I’m With the Band left me feeling like a witness to a crime that nobody got punished for. I left the book feeling all kinds of complicated—it was like watching an abused person abuse other people. Most of all, it made me angry, angry enough to sit down and write a review for a book that is 40 years old. I wouldn’t have written this if I saw any discussion around this topic about the book. Most other reviews slutshame Des Barres or praise the book for allowing the reader to have an insight into the personal lives of rock stars. I do not want this book to go down in history like that. When predators like Pauleskas are allowed to go one with their careers unscathed, we as a society have failed his victims and have let people like him get away with their crimes. The reality is that I’m With the Band tells the story of children who were abused in the rock scene from the point-of-view from a woman who was a child abused in the rock scene. Within its pages are stories that should have been used in courtrooms to bring justice to children, mixed in with this absurd, dream-like life full of music, film, and celebrities. The book romanticizes the life that Des Barres led. I think it’s about time to stop viewing this era through nostalgic rose-colored glasses and putting these artists on a pedestal that they frankly do not deserve. People in the rock scene routinely took advantage of women and children, creating a predatory music scene that openly welcomed sexual relationships with children.

This book is still highly regarded today by teenagers who tag their selfies with “#coquette” or “#lana del rey,” and that scares me.
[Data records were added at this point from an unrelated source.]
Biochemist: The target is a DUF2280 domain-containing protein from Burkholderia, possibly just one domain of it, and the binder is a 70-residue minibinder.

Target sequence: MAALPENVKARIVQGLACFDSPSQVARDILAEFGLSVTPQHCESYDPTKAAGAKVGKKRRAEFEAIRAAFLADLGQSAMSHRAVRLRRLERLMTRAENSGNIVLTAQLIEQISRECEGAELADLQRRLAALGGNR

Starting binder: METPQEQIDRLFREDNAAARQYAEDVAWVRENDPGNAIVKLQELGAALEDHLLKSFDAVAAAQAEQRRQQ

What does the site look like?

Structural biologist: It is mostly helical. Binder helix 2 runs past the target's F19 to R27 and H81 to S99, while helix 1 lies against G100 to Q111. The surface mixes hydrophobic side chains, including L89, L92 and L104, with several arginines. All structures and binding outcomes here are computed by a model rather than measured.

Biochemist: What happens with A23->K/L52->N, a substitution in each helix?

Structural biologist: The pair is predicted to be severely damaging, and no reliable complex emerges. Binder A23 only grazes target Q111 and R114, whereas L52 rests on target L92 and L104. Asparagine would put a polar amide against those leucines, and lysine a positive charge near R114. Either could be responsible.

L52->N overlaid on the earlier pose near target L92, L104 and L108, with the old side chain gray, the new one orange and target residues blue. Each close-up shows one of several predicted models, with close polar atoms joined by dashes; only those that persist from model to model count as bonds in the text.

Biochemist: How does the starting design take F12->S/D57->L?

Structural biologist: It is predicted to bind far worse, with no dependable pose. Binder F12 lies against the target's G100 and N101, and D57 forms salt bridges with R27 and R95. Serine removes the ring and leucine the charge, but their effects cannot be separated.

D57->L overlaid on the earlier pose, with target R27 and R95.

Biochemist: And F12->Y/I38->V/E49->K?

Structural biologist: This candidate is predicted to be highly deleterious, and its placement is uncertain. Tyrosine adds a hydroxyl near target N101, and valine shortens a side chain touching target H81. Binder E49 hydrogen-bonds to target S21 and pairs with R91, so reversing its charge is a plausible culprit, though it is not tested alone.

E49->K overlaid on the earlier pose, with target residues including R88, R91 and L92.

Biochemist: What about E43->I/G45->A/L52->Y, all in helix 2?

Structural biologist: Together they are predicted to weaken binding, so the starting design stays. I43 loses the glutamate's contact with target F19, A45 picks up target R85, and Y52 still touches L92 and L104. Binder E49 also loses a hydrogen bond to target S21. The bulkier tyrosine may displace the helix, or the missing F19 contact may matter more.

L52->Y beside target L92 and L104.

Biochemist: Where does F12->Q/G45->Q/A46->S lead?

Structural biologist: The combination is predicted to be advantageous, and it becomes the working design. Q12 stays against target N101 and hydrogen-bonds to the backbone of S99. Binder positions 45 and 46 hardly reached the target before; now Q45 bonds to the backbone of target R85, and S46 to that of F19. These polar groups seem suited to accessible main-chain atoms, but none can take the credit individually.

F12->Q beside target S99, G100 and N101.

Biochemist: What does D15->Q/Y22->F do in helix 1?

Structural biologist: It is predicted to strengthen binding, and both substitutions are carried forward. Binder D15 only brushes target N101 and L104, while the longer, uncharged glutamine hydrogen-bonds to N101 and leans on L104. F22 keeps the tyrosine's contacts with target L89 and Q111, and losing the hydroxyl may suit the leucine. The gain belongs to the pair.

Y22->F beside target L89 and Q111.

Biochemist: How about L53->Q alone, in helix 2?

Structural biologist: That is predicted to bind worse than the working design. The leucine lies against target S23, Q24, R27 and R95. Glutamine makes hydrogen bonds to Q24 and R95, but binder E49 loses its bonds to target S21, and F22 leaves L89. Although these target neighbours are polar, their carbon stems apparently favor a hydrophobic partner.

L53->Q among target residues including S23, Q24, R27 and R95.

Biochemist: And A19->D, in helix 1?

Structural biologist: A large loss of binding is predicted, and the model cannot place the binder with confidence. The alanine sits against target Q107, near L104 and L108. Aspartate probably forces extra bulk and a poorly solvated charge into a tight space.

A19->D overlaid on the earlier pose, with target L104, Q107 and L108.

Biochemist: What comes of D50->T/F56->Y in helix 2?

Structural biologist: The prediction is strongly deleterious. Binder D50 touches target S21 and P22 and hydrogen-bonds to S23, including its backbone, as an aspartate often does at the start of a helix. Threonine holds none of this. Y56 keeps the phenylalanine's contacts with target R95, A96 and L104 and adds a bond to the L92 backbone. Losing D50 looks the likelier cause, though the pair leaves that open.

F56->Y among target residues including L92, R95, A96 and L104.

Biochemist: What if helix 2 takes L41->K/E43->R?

I hope that children and teenagers sexually and romantically involved with grown adults can escape that situation and know that it is not normal or acceptable for adults to be attracted to children. As I have learned in my own life, there is a reason people like that don’t have partners their own age—and you shouldn’t trust them. In any relationship, regardless of age, there should be equal exchange and respect, and constant consent. Don’t get held up on people that don’t respect you, don’t ache for love from people that use you. You are worth more than your body and your looks. Women, you are worth more than your femininity or your sexuality—you are a human being.

In the end, there is a lot to respect about Des Barres. I admire her dedication, creativity, outgoing personality, and fearlessness. I was delighted by the fangirl stories she told and found myself relating to her often throughout the book. But my biggest feeling around the book is sadness and disappointment. I wish better for the young girl she was, and wish the world had more opportunities for women like her. I wish the 25-year-old in the book knew she was worth more beyond her looks, her body, and the expectations of domestic housewife life. I wish she and every young girl out there in a similar position could be free, in the biggest sense of the word. I wish that the children abused in this book got any justice for what happened to them, instead of their abusers being lifted to music god status in the decades following their abuse. The best thing we can do as music fans is hold predators accountable and never make excuses for their actions. Hopefully, this review can play a small part in that.